(Items from a dataset)
BEGIN

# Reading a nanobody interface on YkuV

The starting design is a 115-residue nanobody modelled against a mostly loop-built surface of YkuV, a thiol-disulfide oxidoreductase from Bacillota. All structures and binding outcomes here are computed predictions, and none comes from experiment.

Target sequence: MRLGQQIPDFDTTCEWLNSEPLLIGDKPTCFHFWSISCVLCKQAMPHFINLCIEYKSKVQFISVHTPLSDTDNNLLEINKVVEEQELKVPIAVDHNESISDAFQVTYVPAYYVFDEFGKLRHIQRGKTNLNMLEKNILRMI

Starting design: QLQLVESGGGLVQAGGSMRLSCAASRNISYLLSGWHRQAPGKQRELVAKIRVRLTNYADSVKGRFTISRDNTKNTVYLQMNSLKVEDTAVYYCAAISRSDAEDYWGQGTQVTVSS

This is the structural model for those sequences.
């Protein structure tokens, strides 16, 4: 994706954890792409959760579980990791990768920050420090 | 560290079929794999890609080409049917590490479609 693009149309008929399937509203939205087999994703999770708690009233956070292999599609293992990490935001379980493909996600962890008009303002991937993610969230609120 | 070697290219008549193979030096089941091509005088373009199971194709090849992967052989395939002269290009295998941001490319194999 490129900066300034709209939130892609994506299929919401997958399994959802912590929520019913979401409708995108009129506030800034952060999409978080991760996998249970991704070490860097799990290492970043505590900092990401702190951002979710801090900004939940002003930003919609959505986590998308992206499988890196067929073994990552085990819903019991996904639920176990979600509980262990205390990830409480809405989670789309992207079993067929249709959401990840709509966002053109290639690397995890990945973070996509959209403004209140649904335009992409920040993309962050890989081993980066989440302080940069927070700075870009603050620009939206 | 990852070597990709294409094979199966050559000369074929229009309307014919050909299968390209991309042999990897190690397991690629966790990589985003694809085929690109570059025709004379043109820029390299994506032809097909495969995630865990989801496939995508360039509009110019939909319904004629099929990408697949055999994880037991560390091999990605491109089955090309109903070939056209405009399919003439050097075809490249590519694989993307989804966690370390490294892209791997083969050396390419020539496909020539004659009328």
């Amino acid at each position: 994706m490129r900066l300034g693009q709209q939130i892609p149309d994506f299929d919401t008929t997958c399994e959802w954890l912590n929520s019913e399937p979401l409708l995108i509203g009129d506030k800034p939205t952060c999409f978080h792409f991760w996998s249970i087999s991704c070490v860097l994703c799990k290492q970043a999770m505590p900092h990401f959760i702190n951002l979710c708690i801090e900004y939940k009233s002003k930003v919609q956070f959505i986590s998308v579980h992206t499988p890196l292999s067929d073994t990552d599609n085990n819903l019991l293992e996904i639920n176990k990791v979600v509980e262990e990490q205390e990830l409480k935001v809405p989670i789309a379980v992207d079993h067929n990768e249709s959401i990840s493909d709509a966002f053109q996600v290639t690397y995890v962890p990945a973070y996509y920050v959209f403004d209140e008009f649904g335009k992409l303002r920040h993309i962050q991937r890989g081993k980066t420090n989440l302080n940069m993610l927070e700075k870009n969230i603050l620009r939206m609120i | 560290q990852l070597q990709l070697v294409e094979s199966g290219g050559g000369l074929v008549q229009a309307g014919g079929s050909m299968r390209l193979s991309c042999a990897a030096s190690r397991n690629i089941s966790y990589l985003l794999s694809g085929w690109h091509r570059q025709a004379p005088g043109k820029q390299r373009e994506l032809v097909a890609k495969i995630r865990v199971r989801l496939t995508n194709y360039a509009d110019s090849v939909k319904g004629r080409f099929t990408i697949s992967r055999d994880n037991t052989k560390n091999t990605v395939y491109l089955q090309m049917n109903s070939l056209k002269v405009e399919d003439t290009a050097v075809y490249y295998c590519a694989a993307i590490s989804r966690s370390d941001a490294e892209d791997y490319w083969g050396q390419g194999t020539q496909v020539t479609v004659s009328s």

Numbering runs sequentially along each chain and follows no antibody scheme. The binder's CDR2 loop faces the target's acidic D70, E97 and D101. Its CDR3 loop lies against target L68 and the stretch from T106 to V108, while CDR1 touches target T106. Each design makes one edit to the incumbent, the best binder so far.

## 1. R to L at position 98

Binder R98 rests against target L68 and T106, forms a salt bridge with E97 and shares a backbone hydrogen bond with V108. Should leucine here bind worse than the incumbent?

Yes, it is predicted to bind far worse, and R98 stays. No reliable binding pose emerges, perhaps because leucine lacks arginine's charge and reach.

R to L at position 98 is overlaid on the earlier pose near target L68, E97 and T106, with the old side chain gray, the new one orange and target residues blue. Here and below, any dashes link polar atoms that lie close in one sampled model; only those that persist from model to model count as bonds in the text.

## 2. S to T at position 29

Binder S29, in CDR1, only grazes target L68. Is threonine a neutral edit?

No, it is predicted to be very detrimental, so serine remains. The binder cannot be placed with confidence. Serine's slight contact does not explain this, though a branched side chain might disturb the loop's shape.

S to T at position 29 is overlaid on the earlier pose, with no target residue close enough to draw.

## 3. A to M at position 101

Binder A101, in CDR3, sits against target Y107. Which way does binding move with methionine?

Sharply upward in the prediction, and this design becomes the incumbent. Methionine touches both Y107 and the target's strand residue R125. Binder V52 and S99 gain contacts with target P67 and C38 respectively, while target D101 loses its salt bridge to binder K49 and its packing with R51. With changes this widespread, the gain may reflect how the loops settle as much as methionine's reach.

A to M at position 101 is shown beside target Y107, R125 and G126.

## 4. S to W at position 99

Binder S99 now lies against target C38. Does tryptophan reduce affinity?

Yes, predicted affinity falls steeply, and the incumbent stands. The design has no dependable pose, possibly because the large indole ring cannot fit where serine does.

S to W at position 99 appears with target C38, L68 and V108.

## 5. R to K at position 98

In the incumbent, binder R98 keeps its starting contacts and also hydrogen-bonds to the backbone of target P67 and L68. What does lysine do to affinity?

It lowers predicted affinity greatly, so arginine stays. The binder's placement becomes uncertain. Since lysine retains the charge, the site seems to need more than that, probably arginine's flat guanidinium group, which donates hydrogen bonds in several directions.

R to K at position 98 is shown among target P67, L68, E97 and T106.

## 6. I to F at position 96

END

▶ [Task] Take from the entries every line that has the string "salt".

▶ [Answer to the exercise]
Binder R98 rests against target L68 and T106, forms a salt bridge with E97 and shares a backbone hydrogen bond with V108. Should leucine here bind worse than the incumbent?
Sharply upward in the prediction, and this design becomes the incumbent. Methionine touches both Y107 and the target's strand residue R125. Binder V52 and S99 gain contacts with target P67 and C38 respectively, while target D101 loses its salt bridge to binder K49 and its packing with R51. With changes this widespread, the gain may reflect how the loops settle as much as methionine's reach.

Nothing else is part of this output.